● Exercise prompt
In the entries below, find the line with "I to E at position 39, laid" and the line with "V to T at position 36, with". Print those two and everything between them exactly, and nothing else.
*** Opening Supplied entries ***
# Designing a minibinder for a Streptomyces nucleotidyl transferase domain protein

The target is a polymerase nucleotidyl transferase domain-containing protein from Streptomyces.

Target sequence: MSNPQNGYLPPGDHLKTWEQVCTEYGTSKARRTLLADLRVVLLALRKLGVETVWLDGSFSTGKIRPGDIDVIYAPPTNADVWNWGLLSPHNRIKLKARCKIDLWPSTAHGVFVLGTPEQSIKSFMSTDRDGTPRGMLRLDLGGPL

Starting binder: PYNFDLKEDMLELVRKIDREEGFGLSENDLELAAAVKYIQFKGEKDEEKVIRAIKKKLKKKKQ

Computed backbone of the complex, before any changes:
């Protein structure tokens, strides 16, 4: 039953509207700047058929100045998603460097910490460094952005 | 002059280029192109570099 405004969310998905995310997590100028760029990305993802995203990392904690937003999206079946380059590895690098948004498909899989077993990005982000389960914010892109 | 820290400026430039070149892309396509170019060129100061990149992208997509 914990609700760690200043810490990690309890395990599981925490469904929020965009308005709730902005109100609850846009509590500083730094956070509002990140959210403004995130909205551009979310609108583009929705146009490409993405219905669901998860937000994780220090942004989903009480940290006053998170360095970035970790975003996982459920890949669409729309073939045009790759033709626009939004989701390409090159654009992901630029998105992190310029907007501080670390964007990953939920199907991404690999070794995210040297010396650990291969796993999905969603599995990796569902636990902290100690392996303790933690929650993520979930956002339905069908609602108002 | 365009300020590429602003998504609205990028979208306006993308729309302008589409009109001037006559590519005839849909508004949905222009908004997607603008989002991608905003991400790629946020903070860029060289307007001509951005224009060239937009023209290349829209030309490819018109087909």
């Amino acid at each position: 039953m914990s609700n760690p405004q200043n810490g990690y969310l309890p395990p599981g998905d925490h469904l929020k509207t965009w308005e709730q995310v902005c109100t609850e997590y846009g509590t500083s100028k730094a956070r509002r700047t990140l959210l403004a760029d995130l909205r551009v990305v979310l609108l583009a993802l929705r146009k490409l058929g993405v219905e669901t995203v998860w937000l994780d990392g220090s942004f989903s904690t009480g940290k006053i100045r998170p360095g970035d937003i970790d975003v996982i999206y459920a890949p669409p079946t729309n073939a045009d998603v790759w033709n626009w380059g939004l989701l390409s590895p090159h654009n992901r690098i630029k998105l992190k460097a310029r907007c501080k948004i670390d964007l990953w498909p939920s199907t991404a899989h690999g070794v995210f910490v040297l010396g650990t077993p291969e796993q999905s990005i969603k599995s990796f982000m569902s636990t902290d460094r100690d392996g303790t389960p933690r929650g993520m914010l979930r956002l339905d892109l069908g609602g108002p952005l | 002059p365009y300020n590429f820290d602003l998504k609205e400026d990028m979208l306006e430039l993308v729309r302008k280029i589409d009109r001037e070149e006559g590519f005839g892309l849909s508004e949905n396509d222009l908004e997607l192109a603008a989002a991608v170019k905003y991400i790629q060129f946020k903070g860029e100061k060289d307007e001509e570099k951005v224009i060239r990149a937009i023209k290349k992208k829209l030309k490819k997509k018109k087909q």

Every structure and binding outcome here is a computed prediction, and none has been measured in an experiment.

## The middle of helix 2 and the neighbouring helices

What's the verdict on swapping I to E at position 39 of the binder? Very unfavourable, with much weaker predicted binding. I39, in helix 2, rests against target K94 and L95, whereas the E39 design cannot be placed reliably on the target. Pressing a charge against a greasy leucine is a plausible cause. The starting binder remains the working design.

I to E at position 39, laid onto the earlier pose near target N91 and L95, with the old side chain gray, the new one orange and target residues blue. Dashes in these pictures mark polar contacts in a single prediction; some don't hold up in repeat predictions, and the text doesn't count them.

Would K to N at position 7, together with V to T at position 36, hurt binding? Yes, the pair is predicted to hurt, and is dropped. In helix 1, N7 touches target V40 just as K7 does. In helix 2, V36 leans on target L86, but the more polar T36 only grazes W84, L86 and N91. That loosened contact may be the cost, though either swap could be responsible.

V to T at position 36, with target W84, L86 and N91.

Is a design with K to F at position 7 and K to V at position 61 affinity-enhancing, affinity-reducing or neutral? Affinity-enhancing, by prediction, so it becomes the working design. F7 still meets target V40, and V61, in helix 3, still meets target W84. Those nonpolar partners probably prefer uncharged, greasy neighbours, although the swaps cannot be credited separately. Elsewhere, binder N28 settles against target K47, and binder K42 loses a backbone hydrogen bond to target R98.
*** Closing Supplied entries ***
● Answer section
I to E at position 39, laid onto the earlier pose near target N91 and L95, with the old side chain gray, the new one orange and target residues blue. Dashes in these pictures mark polar contacts in a single prediction; some don't hold up in repeat predictions, and the text doesn't count them.

Would K to N at position 7, together with V to T at position 36, hurt binding? Yes, the pair is predicted to hurt, and is dropped. In helix 1, N7 touches target V40 just as K7 does. In helix 2, V36 leans on target L86, but the more polar T36 only grazes W84, L86 and N91. That loosened contact may be the cost, though either swap could be responsible.

V to T at position 36, with target W84, L86 and N91.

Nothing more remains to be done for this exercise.